Cell microarrays in general allow creating positioned arrays composed of single living cells (DiCarlo et al., 2006; Tokimitsu et al., 2007; Yamamura et al., 2005). Unlike flow cytometry, however, measurements are made at multiple time points, and in contrast to conventional time-lapse microscopy, image analysis is greatly simplified by arranging the cells in a spatially defined pattern and by their physical separation (DiCarlo et al., 2006; Wlodkowic et al., 2009; Wlodkowic and Cooper, 2010). As such they are ideal for drug screening routines and scalable for constructing high-throughput screening platforms (Wang et al., 2007). They also have the ability to perform kinetic and multivariate analysis of signaling events on a single cell level (Wlodkowic et al., 2009; Faley et al., 2009). Thus, cell microarray technology seems to be particularly suitable to uncover intricacies in cell-to-cell variability and its relevance to cancer therapy including the DDR analysis at a single cell resolution (Wlodkowic and Cooper, 2010). In this context, our recent studies have validated the application of live-cell microarrays for the kinetic analysis of drug-induced programmed cell death in hematopoietic cancer cells and hematopoietic cancer stem cells (Wlodkowic et al., 2009; Faley et al., 2009). DDR analysis on living cell microarrays is a next logical example that can provide innovative diagnostic and screening applications.

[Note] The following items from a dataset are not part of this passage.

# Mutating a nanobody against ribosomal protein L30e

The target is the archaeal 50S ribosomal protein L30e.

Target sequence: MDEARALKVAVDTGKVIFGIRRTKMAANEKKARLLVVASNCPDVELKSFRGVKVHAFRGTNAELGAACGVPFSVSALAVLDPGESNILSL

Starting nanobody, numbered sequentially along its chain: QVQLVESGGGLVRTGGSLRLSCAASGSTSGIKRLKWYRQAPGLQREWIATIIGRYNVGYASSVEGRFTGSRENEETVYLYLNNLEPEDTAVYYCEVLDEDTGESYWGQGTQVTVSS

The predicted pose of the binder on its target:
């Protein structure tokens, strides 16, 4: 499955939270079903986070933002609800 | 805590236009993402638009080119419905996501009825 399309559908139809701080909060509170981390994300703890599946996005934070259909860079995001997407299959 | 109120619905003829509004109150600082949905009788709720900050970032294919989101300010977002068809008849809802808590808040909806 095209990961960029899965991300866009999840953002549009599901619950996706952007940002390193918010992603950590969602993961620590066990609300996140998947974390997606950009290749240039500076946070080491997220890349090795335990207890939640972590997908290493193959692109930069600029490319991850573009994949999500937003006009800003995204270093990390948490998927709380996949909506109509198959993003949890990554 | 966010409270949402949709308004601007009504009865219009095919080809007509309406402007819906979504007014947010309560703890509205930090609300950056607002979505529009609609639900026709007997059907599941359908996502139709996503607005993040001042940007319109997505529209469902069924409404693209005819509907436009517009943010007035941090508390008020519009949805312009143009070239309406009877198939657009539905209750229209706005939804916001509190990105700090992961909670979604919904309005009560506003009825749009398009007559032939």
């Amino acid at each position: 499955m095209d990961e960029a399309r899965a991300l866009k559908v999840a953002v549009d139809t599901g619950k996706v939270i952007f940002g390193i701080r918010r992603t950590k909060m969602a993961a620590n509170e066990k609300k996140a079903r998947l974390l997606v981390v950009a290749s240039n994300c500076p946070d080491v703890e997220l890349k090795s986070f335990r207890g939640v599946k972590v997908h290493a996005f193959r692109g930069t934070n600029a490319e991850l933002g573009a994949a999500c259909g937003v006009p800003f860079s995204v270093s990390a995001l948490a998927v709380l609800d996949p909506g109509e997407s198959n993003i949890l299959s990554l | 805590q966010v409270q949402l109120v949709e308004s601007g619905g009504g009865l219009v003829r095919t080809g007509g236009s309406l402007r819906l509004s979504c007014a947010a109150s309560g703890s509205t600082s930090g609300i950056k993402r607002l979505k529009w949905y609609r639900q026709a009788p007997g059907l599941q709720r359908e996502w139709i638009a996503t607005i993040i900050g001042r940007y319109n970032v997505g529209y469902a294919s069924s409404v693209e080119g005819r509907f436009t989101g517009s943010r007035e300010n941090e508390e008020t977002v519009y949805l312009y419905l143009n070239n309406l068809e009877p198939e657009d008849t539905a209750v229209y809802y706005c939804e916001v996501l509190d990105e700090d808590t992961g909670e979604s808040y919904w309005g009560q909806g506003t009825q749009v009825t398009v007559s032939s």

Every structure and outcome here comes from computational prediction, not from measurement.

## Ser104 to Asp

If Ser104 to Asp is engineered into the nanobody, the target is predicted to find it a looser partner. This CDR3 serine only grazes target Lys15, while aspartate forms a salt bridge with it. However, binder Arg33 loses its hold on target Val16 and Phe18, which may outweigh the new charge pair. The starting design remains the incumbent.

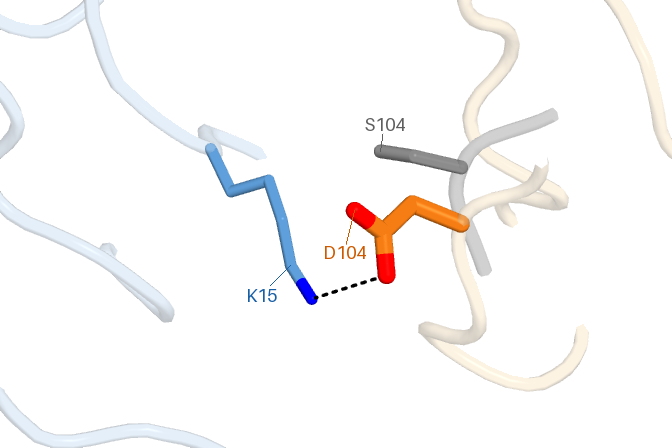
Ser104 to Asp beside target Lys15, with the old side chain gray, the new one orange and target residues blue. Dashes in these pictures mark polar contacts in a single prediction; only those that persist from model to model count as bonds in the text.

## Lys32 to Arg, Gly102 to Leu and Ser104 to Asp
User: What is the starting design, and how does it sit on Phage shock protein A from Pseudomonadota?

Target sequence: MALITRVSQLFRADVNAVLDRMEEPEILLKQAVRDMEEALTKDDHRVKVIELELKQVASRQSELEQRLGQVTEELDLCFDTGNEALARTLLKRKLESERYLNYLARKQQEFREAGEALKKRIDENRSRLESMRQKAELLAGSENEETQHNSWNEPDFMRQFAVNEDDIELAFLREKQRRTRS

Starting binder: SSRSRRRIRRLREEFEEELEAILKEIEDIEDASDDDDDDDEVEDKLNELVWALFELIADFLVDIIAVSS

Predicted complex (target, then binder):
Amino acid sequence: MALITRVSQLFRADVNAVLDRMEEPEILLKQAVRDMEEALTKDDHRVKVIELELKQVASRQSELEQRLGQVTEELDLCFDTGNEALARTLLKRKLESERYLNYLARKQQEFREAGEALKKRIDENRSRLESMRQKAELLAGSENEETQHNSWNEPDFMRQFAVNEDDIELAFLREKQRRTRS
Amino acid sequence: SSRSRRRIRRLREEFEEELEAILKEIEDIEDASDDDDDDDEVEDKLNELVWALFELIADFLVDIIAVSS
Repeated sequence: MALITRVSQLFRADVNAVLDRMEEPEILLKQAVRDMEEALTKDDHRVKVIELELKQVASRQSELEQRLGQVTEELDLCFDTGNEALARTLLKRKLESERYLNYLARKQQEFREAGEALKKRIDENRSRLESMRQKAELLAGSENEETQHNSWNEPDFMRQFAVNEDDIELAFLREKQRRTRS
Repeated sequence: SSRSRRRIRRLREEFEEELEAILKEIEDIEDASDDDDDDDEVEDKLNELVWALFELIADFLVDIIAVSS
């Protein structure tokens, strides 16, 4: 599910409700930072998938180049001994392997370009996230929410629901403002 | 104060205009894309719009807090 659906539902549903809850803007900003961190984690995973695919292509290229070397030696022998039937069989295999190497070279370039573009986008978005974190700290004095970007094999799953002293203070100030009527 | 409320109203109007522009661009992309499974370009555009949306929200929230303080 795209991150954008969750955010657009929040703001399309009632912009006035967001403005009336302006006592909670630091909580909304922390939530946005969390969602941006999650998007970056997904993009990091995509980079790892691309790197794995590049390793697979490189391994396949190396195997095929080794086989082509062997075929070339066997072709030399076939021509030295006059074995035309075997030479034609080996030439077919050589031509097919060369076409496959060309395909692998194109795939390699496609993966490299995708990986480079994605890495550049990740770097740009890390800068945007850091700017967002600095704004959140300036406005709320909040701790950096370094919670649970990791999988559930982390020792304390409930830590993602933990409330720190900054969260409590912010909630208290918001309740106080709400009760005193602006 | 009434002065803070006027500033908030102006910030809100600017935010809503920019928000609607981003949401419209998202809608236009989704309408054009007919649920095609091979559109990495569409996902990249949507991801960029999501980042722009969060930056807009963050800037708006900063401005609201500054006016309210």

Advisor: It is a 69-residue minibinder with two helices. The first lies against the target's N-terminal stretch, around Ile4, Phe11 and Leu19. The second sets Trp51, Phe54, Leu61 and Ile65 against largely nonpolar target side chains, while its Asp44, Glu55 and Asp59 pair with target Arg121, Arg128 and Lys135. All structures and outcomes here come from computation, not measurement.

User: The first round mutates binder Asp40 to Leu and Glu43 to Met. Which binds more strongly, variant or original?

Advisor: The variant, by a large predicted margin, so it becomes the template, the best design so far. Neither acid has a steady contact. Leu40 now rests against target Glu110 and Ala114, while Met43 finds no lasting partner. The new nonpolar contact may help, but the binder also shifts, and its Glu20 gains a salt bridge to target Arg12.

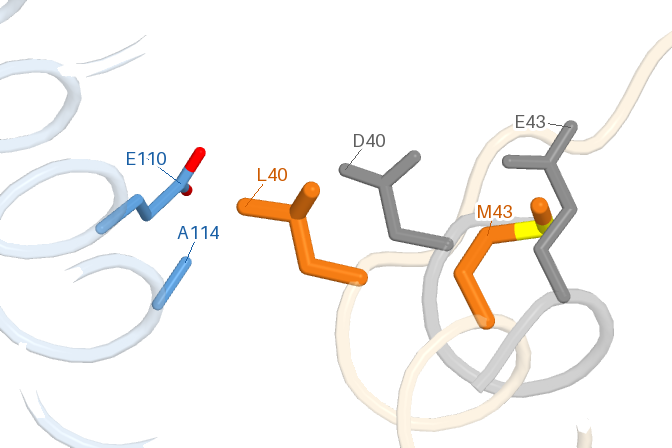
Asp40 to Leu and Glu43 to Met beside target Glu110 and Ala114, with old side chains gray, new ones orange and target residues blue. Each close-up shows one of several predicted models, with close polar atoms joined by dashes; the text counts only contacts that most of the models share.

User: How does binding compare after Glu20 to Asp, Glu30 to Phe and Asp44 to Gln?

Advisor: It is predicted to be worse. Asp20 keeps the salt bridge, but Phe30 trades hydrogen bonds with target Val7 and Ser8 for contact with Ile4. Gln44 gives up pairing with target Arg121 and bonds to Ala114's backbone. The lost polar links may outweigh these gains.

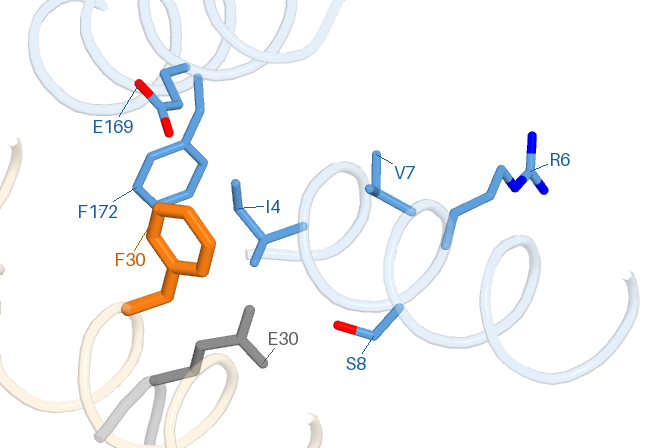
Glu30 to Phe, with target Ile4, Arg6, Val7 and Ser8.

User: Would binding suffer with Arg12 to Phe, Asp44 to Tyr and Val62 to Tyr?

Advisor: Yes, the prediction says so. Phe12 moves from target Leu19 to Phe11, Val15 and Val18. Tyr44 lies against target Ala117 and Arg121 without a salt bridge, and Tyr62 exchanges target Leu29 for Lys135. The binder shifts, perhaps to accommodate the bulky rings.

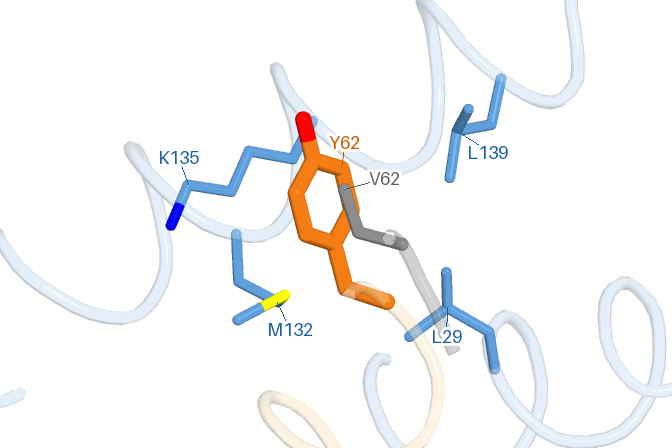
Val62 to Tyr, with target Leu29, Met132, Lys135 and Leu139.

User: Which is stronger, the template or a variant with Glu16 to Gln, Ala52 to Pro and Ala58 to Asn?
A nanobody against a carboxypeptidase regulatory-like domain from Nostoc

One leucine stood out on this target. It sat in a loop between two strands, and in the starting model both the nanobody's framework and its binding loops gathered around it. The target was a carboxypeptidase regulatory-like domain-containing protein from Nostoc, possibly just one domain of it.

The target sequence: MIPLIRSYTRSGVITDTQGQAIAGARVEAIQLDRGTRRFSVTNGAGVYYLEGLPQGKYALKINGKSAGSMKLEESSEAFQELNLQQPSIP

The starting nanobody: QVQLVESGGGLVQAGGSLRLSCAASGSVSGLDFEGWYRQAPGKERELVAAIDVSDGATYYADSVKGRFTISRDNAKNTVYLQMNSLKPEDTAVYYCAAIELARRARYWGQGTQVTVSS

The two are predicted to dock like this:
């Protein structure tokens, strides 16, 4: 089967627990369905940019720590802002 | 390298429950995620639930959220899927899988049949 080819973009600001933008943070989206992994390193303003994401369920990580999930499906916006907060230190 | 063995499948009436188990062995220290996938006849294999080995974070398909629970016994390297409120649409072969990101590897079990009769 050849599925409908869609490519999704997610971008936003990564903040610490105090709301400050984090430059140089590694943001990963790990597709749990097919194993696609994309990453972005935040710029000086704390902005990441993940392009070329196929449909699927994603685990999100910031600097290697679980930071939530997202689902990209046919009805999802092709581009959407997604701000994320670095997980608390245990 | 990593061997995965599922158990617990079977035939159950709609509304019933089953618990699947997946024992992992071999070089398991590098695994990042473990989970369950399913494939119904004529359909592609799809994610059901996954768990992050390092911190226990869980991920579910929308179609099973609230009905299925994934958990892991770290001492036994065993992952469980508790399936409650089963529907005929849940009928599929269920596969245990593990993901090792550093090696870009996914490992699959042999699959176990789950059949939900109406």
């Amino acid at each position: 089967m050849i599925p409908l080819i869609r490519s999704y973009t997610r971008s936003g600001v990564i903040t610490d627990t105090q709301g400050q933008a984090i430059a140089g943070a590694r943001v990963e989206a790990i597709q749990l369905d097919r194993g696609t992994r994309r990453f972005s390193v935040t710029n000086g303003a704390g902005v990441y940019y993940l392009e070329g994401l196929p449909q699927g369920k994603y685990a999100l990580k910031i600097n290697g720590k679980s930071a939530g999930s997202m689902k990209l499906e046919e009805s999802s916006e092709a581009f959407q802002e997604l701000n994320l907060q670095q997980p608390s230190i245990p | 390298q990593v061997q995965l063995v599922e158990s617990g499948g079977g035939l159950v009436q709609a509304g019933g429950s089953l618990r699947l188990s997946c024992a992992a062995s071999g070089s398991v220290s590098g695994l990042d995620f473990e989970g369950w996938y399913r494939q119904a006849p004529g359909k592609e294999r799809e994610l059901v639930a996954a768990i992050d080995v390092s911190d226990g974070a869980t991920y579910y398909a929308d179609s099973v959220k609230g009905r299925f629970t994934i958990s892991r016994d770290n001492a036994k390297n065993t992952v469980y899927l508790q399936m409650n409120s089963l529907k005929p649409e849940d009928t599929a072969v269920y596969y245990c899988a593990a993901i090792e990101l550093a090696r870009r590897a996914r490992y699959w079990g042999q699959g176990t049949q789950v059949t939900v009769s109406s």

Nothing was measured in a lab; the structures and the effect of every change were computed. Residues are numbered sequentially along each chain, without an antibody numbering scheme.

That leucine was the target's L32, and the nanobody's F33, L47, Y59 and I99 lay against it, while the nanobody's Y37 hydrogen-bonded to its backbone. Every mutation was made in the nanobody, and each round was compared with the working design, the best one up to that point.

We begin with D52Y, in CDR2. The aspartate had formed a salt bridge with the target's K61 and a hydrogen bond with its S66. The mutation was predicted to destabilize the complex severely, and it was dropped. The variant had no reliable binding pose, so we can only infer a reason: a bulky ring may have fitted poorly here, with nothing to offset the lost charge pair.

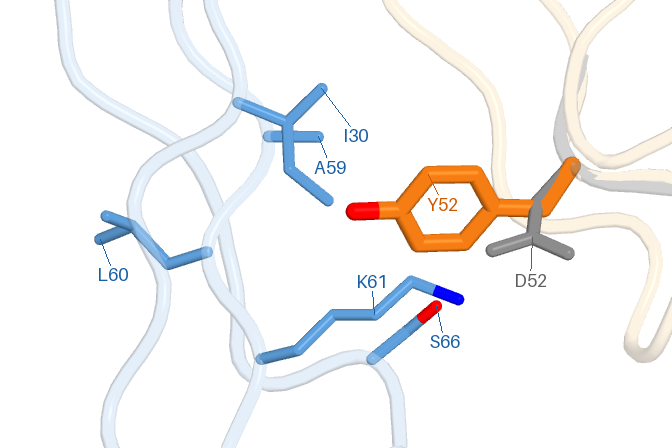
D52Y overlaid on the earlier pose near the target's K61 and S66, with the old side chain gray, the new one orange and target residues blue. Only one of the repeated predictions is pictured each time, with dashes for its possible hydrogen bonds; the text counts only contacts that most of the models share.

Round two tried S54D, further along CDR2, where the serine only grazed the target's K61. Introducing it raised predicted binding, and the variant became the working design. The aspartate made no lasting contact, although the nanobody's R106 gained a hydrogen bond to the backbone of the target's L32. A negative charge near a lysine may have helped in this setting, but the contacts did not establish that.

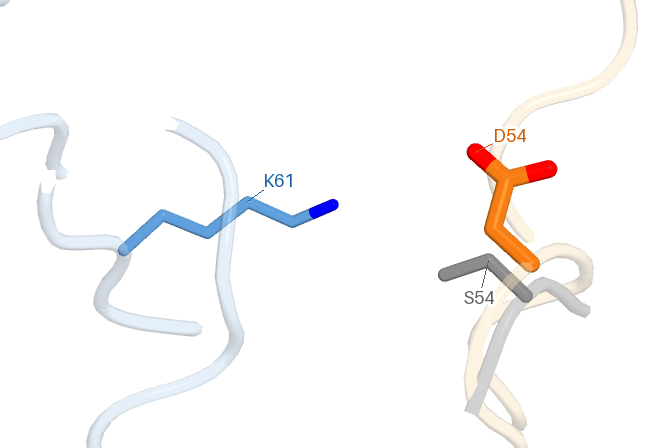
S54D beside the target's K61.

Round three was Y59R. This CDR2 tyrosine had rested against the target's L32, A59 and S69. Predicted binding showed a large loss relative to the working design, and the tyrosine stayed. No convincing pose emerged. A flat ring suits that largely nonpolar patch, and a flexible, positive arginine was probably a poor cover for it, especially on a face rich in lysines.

We have recently postulated that the combination of microfluidic cell arrays with integrated on-chip gene delivery technology (genomics), functional and dynamic live-cell analysis (cytomics) and intracellular antibody staining of selected proteins (proteomics) can provide innovative, multivariate assays for high-content data mining and enhanced elucidation of cell signaling pathways (Wlodkowic et al., 2010; Wlodkowic and Cooper, 2010). It is largely anticipated that advances in many innovative microfluidic technologies will provide innovative analytical tools for studies requiring quantitative analysis of the DDR.